The Gartner hype cycle is subjective, hits different users at different times, and is also not actually a cycle. However, once a tool has already hit a hype peak, it’s not a bad observation of what, psychologically, happens next.

For academic scientists, who might benefit from the initial buzz around a big paper but don’t necessarily need the work to turn into long-term value, generating and using hype can make careers. When big tech does it, it can be worth billions. For both the academics and the tech companies, many probably feel their objective success outweighs the cost of complaints of overselling, even if the practice is ethically iffy.

What the hype obscures is that LLMs actually go far beyond chatbots

Saying that a technology or paper is hyped up suggests that some part of its supposed benefits are more fluff than substance (at best), or actively wrong or harmful (at worst). And ChatGPT certainly makes mistakes. I weirdly enjoy exploring the limits of its capabilities. For example, it does have some chemical knowledge, but lacks much beyond early undergraduate level chemical transformations – which isn’t surprising, given that most advanced insights are locked away behind subscription paywalls. Sometimes it can be correct only by lucky chance.
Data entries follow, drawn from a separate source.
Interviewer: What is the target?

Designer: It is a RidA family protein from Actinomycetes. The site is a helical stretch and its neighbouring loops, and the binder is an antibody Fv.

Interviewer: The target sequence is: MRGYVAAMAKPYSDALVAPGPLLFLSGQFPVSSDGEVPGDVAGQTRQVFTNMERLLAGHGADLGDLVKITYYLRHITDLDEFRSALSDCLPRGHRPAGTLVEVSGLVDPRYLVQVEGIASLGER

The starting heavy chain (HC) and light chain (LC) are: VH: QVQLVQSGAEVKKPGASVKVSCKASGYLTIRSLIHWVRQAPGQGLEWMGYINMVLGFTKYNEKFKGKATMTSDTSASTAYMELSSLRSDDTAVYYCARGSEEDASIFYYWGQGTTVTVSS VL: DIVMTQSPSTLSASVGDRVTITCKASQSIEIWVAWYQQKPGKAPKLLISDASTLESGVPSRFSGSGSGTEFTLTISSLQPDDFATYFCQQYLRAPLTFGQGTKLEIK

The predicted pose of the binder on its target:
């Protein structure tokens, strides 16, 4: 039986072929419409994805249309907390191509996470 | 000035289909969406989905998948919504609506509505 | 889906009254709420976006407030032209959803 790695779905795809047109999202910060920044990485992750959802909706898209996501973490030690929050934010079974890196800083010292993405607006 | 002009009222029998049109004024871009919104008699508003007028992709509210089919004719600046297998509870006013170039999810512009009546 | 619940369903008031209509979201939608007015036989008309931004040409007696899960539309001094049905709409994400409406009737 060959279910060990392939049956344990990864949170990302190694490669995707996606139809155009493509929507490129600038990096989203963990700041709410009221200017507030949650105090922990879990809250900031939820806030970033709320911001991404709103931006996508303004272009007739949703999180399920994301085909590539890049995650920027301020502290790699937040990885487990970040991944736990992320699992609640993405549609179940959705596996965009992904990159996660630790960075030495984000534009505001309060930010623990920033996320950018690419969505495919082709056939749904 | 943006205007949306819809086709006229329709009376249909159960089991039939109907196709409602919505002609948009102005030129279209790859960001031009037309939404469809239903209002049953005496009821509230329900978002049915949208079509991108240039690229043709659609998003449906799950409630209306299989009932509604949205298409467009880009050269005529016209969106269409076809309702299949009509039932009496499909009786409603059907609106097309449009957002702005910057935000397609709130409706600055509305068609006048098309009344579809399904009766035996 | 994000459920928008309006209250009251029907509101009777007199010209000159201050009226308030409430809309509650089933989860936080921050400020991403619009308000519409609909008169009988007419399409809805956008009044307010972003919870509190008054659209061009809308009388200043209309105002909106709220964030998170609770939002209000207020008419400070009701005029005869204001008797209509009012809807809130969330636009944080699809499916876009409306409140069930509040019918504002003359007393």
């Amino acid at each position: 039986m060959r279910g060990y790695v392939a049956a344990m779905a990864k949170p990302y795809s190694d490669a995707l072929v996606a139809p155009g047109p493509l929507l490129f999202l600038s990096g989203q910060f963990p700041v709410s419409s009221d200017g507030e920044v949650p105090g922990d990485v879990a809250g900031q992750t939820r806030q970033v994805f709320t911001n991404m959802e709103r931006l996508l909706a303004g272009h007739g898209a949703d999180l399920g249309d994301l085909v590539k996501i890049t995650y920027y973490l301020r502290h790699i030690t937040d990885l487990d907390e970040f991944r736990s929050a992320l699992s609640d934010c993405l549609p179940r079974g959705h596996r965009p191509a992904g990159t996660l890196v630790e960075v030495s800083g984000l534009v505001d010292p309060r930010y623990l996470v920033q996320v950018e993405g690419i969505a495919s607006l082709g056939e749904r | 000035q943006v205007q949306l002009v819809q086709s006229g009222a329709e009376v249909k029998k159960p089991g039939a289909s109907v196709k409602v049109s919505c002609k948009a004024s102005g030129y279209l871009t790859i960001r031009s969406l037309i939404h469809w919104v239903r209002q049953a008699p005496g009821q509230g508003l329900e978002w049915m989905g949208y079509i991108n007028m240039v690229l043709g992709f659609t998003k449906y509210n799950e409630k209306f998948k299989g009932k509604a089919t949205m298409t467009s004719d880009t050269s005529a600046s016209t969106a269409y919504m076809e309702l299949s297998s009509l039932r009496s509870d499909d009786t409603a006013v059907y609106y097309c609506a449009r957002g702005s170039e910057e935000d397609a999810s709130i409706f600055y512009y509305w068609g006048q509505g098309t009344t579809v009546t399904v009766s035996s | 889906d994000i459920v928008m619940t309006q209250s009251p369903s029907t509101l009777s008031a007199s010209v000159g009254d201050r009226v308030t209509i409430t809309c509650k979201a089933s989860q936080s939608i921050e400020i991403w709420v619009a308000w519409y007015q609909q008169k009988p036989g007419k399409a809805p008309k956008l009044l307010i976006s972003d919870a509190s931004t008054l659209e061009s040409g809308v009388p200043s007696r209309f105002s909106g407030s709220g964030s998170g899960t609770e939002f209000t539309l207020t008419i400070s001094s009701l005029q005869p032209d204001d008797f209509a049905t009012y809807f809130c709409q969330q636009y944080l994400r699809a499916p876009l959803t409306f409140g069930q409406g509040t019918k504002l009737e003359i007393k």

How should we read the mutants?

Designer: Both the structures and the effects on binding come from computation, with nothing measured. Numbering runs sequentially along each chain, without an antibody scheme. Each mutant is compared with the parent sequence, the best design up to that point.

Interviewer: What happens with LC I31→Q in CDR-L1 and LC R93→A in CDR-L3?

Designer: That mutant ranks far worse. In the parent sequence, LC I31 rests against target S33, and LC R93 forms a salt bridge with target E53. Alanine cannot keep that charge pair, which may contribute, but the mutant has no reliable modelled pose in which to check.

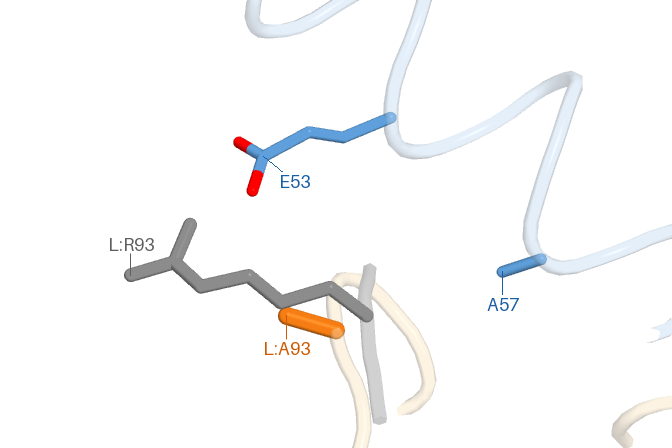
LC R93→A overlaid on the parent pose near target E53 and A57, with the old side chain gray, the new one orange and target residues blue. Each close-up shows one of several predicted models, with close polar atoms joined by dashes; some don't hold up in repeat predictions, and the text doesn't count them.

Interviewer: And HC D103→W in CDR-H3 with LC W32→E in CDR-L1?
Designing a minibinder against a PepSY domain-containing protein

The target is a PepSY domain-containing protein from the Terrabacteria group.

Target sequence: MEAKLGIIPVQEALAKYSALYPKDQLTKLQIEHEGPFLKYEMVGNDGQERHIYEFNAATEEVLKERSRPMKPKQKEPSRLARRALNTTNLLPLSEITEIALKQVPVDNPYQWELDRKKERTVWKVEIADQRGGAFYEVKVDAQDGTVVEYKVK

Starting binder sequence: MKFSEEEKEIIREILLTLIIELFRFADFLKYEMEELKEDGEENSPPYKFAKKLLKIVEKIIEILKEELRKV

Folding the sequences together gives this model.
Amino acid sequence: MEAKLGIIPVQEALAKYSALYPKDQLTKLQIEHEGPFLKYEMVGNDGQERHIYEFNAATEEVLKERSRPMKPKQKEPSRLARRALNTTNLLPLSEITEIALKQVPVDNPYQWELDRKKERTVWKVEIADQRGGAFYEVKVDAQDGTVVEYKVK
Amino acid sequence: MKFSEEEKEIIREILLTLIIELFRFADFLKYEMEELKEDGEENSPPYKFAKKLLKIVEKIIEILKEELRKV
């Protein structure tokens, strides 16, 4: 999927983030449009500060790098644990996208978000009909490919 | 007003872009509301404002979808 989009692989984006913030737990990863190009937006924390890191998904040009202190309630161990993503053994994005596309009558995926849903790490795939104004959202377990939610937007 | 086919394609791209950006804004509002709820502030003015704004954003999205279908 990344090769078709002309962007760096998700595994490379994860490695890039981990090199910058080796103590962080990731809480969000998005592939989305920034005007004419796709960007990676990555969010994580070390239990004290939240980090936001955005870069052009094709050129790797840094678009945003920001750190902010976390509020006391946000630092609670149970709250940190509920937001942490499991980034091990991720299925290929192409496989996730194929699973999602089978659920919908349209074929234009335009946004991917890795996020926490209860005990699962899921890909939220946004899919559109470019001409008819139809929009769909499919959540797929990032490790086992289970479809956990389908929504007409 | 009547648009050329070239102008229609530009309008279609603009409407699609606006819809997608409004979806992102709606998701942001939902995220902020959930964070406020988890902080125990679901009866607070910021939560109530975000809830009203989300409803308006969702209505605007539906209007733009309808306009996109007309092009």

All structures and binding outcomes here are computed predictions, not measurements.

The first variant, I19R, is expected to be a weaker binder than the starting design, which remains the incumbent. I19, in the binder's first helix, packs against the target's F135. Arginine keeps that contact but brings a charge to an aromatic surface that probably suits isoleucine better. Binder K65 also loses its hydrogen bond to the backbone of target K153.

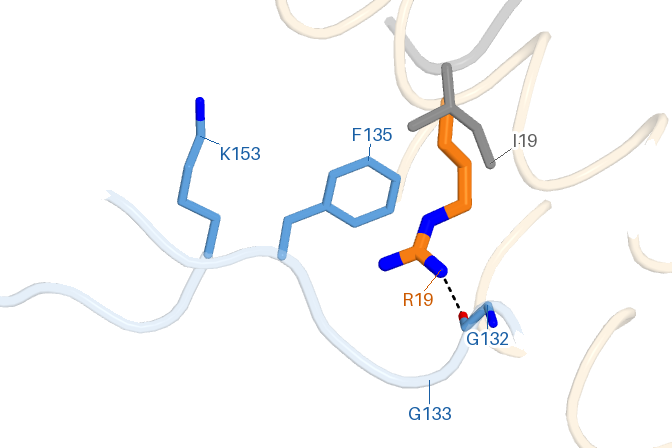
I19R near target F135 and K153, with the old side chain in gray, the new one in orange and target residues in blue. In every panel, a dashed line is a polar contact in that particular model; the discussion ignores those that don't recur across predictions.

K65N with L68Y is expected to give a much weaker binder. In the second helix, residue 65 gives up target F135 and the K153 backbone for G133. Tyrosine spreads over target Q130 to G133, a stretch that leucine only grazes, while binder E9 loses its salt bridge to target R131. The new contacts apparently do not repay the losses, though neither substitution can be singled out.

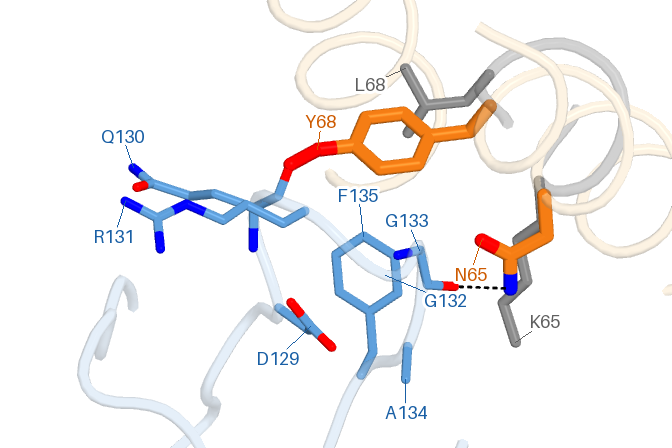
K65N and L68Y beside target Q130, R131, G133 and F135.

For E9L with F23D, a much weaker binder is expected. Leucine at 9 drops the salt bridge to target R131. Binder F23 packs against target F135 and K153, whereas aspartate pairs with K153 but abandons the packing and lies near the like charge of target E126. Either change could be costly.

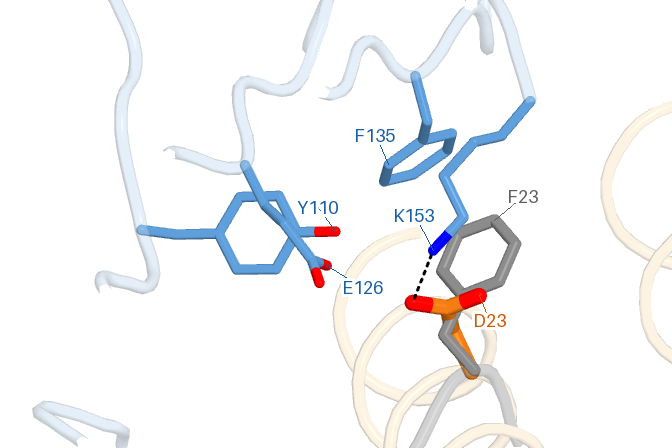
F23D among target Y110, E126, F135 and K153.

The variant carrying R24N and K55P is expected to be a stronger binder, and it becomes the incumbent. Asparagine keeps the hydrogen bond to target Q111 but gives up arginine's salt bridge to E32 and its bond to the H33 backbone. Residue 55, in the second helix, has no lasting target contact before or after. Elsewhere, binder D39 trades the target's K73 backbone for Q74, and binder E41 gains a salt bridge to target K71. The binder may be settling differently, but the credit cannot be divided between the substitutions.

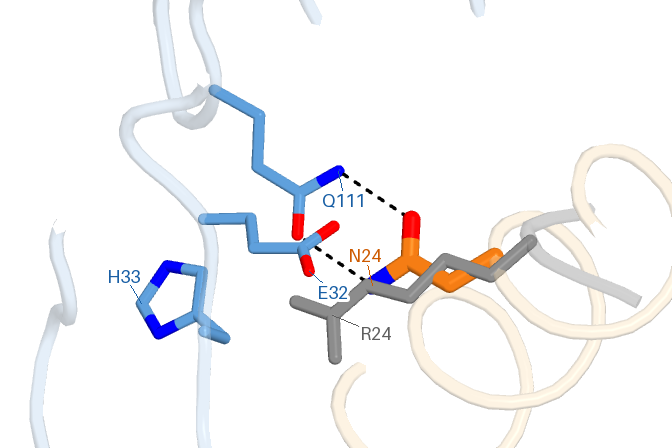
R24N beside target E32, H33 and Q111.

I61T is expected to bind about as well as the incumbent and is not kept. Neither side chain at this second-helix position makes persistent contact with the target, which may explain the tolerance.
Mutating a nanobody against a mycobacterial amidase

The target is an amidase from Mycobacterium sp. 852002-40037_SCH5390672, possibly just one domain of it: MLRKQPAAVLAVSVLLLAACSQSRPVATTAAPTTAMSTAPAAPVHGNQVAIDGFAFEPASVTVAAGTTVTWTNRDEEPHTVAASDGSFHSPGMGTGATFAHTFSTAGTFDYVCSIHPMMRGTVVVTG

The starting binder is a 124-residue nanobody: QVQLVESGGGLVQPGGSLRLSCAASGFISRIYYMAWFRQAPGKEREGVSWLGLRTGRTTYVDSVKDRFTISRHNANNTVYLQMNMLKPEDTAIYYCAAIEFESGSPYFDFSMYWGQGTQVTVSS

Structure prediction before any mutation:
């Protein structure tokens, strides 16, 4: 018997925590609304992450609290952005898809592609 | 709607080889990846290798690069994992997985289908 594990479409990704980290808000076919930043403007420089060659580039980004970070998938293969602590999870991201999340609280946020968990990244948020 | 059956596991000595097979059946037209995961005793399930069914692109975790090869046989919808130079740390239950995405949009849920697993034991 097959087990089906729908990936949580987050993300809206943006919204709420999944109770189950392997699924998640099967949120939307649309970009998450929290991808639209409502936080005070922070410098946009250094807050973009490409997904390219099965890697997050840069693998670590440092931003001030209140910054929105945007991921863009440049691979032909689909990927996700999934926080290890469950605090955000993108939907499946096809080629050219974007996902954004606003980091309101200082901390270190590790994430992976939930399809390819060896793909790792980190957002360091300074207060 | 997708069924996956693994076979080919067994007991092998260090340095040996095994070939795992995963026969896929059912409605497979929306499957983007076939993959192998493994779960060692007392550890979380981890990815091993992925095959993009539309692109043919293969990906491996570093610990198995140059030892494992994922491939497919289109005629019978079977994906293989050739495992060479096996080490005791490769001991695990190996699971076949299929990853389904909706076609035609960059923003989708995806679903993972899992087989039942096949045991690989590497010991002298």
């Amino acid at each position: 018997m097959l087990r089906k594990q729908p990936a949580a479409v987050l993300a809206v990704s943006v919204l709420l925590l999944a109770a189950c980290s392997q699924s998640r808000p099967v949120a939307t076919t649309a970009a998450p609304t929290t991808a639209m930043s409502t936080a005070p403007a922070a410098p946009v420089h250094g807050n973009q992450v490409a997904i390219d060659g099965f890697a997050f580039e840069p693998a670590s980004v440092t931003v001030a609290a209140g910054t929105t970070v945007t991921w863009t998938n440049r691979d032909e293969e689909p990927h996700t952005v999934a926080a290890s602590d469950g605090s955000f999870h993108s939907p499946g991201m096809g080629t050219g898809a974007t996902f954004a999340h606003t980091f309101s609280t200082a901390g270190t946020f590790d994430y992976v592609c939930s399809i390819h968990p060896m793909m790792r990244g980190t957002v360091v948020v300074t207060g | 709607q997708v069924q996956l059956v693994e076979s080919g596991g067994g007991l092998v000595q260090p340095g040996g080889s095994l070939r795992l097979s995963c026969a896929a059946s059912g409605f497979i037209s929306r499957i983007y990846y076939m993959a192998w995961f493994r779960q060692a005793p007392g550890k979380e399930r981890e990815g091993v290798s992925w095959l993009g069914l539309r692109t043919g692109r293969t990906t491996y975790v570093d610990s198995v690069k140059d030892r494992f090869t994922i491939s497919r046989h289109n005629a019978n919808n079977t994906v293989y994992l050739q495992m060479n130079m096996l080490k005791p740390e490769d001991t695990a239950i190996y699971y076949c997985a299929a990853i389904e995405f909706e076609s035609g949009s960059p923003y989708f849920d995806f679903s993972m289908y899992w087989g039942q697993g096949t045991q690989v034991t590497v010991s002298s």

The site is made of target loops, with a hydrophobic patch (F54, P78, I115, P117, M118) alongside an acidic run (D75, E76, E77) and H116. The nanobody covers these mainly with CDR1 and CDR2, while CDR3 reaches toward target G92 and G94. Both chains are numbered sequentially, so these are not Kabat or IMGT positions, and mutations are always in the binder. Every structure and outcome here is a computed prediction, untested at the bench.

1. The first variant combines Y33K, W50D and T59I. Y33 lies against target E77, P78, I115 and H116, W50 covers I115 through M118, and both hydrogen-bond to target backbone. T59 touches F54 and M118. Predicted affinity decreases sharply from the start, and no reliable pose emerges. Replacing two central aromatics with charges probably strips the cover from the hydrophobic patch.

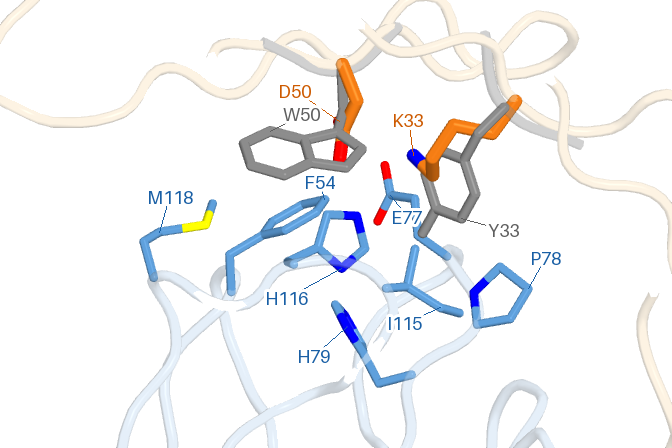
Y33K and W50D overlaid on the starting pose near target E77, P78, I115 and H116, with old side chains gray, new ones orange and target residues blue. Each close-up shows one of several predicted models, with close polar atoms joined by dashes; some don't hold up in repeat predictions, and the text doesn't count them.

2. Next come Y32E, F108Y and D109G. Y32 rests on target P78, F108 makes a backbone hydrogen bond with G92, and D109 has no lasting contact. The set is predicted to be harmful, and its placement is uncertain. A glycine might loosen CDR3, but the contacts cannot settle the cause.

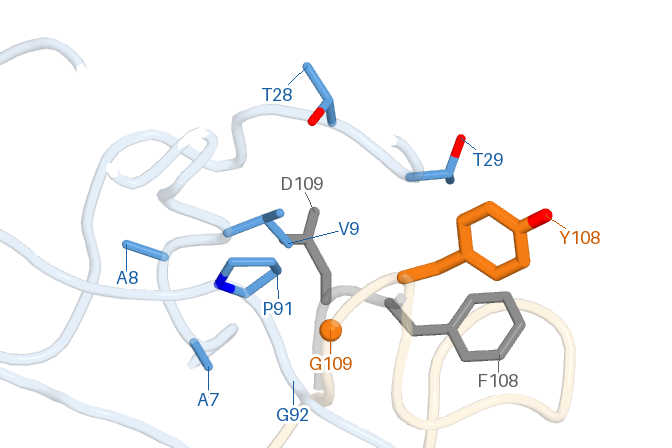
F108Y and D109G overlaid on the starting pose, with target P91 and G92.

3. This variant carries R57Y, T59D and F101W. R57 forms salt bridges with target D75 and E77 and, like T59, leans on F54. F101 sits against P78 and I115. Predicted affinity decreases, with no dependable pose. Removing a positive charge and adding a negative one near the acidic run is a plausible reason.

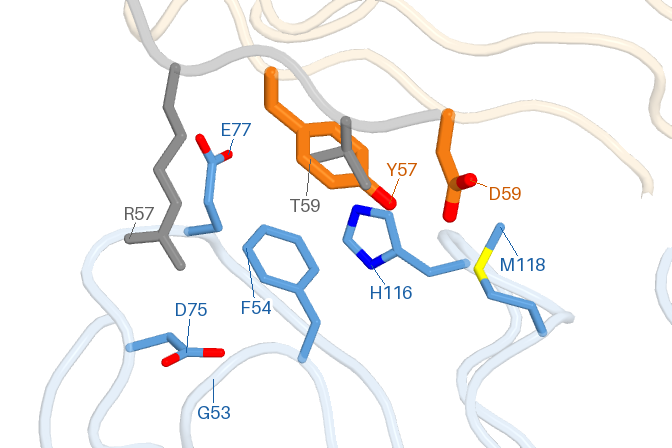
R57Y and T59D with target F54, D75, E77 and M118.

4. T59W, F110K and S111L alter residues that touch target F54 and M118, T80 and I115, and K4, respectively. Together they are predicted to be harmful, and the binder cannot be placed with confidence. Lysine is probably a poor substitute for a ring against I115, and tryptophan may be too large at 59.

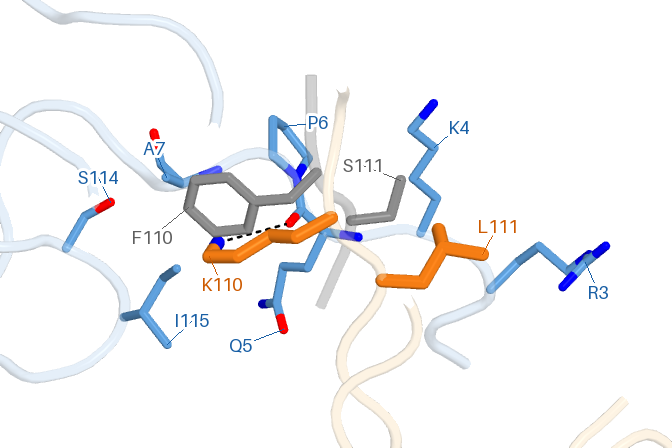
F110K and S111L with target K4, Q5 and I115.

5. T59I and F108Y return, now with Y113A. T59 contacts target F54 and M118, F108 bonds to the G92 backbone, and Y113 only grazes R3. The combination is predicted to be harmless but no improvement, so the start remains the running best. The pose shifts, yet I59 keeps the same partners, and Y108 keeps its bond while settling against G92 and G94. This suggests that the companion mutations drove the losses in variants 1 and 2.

When I asked it to suggest reaction conditions for a hypothetical Suzuki coupling it did really well, but when I expanded to other catalysed reactions I realised it essentially suggested similar sets of conditions for most transformations. Sometimes it can be wrong entirely: when I asked ChatGPT to show me some papers I had written, I was pleasantly surprised to learn of my Nature paper on electroluminescent materials, a field about which I know essentially nothing.

I also had a long argument with the bot over whether a screw was chiral: a simple request marred by the fact that it associated chirality only with molecules. Since it feels so much like text-chatting with a human, I essentially wasted time teaching a tool that can’t be taught, its anthropomorphised stubbornness feeling incredibly frustrating yet its ability to argue a point providing the compulsion to continue.

What the hype obscures is that LLMs actually go far beyond chatbots. When accessed programmatically, they can be fed complex knowledge graphs and databases with links between many types of entity. Or, they can be purpose-built and pretuned with advanced domain knowledge, ready to pick out connections difficult or too time-consuming for a human to deconvolute. Pretuning can also enormously reduce the risk of hallucinations like my non-existent Nature paper. It is possible to tell a model to limit its responses to those from a particular corpus (for example, a company’s drug discovery knowledge base) and to provide checkable sources. Although public ChatGPT is powerful too, bespoke models could be a game changer for many uses of chemical data.

I’m really looking forwards to finding out where LLMs will take pharma and chemistry. They are becoming more impressive month on month, and with safeguards and some common sense, their power to contextualise information and rapidly produce outputs is impressive. As for the public version, as soon as I gained access to the more advanced GPT-4, the first question I asked was whether a screw was chiral. Without even the slightest hesitation, it correctly answered yes.